Metilación: adición de radicales metilo a moléc farmacológicas, mediante la intervención de las metiltransferasas que se encuentran: hígado, glándulas suprarrenales, cerebro, etc. El grupo metilo ha de ser previamente activado en forma de S-adenosilmetionina (S-AM). Al ceder el grupo metilo, la S-AM se convierte en sulfoadenosilhomocisteína que se hidroliza en adenosilcisteína y homocisteína. Los principales grupos de metiltransferasas son:
Ø  O-metiltransferasas: sirven para metilar las catecolaminas y los fenoles (moléc esteroide del estradiol), y para sintetizar melatonina a partir de la N-acetilserotonina.
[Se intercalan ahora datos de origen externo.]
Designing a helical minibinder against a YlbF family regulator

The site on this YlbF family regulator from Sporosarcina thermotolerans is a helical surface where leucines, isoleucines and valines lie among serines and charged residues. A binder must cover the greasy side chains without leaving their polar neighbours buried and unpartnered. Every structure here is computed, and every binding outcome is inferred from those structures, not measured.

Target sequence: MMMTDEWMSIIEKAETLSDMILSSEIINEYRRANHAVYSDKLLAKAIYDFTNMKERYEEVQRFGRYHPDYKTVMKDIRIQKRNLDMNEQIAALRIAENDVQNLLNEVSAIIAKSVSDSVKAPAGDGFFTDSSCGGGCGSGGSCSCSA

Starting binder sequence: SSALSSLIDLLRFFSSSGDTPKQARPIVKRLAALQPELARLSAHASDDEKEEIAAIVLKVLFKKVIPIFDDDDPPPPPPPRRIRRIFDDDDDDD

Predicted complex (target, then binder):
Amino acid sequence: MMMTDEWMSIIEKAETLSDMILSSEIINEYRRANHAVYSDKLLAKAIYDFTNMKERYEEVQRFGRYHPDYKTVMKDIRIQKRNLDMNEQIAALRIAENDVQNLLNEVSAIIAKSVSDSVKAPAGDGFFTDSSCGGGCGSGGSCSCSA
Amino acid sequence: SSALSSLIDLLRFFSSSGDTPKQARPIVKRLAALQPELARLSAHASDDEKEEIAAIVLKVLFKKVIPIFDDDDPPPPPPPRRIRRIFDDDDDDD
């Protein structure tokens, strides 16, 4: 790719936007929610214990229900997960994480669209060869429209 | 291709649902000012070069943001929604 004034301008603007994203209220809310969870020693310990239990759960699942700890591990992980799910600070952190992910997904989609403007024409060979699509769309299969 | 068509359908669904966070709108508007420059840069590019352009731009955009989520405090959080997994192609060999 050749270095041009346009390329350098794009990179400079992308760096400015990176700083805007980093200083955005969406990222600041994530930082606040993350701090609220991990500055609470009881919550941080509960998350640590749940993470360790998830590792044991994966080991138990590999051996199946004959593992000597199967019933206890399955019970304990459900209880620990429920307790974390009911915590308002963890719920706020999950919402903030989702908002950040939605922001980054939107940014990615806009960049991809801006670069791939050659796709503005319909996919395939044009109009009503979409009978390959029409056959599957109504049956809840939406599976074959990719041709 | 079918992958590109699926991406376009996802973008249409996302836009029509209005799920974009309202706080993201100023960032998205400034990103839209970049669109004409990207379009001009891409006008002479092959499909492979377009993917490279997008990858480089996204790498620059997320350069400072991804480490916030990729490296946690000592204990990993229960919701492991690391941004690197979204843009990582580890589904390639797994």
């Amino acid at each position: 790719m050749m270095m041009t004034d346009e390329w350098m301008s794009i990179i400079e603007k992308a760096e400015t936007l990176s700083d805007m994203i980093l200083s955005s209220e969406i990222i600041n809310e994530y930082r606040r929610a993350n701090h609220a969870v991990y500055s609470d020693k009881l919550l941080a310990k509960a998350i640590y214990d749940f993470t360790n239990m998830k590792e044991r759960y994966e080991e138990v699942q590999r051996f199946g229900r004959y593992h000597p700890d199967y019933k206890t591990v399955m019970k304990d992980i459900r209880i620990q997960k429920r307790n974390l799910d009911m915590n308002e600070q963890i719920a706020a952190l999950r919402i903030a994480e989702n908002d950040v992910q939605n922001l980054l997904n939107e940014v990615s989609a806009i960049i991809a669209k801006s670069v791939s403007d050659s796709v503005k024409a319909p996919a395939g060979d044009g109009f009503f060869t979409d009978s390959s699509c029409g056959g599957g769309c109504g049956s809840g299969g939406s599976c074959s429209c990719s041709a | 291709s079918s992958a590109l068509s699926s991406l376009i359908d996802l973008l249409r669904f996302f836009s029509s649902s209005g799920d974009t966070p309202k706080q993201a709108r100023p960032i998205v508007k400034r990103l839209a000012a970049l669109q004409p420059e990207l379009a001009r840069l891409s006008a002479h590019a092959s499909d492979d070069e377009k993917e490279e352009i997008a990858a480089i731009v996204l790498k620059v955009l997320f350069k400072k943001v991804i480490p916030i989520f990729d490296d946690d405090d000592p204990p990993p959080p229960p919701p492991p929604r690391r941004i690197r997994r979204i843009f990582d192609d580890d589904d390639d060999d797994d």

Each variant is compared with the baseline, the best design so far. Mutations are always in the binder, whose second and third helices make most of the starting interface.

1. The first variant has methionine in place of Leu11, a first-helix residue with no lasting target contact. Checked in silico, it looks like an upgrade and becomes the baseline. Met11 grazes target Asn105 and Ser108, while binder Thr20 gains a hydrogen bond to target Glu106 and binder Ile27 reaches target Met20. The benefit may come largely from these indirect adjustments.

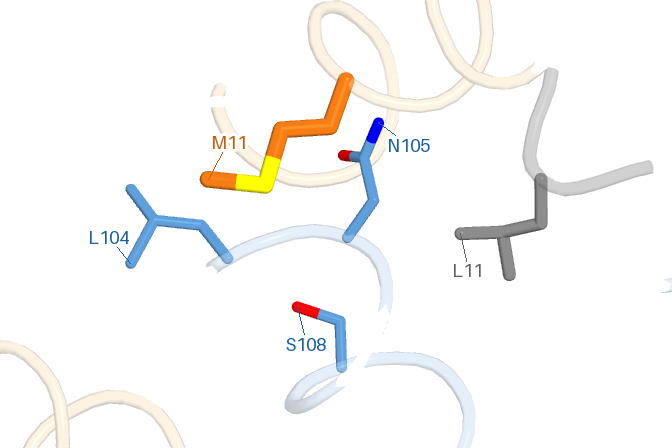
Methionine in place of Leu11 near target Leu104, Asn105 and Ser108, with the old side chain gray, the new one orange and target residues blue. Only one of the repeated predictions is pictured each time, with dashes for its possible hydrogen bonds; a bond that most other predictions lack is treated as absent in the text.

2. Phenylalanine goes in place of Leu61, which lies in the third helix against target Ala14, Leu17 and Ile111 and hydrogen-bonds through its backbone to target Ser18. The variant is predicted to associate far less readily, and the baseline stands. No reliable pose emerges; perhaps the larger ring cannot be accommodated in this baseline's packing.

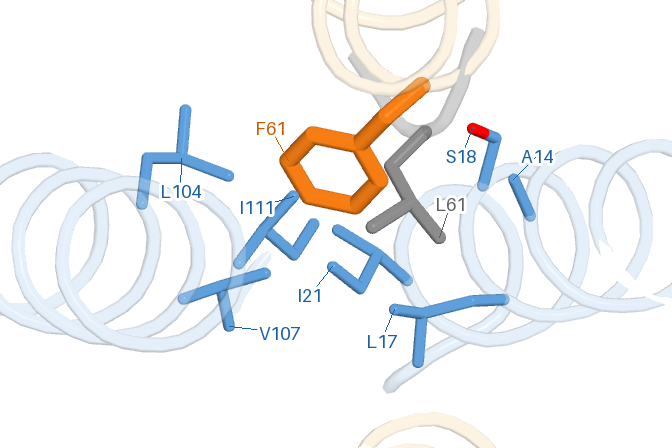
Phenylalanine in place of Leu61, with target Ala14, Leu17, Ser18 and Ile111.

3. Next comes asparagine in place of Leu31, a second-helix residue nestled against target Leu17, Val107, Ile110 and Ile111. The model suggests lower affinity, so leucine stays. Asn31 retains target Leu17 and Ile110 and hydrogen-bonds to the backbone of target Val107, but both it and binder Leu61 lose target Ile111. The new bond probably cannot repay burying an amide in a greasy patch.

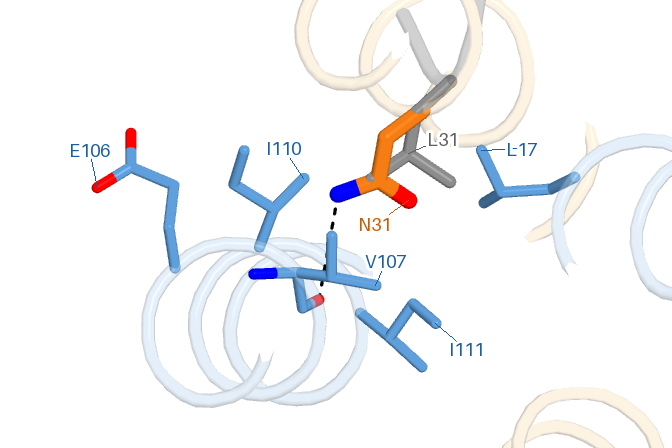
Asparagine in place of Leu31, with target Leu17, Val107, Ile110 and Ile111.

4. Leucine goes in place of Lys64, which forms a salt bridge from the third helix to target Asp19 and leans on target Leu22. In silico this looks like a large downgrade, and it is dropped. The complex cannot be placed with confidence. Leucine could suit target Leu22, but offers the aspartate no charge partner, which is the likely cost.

Ø  N-metiltransferasas: la feniletanolamina-N-metiltransferasa convierte la noradrenalina en adrenalina; otras sirven para metilar la histamina, y diversas aminas naturales (triptamina, tiramina, dopamina, etc.) y exógenas (anfetamina, efedrina, etc.).
Ø  S-metiltransferasa: mutilación del tiouracilo.
Ø  C-metiltransferasas: intervienen en la síntesis de productos endógenos.

Conjugación con ribósidos y ribósido-fosfatos: Se forman ribonucleósidos y ribonucleótidos con fármacos
análogos de las purinas y pirimidinas.

FACTORES QUE MODIFICAN EL METABOLISMO DE LOS FÁRMACOS
Ø  temporales, comola edad;
Ø  genéticos, como el sexo y el control genético de la dotación enzimática
Ø  fisiológicos, como el embarazo;
Ø  ambientales, en función de la exposición a contaminantes ambientales
Ø  dietéticos, en función del tipo de dieta consumida y de los contaminantes alimentarios;
Ø  estados patológicos, como la insuficiencia hepática, y
Ø  Interacciones con otros fármacos capaces de modificar el metabolismo.
Así se explica que sean los procesos de biotransformación los principales responsables de las variaciones  interindividuales en los niveles plasmáticos tras una misma dosis y de las variaciones en el curso del tratamiento en un mismo enfermo.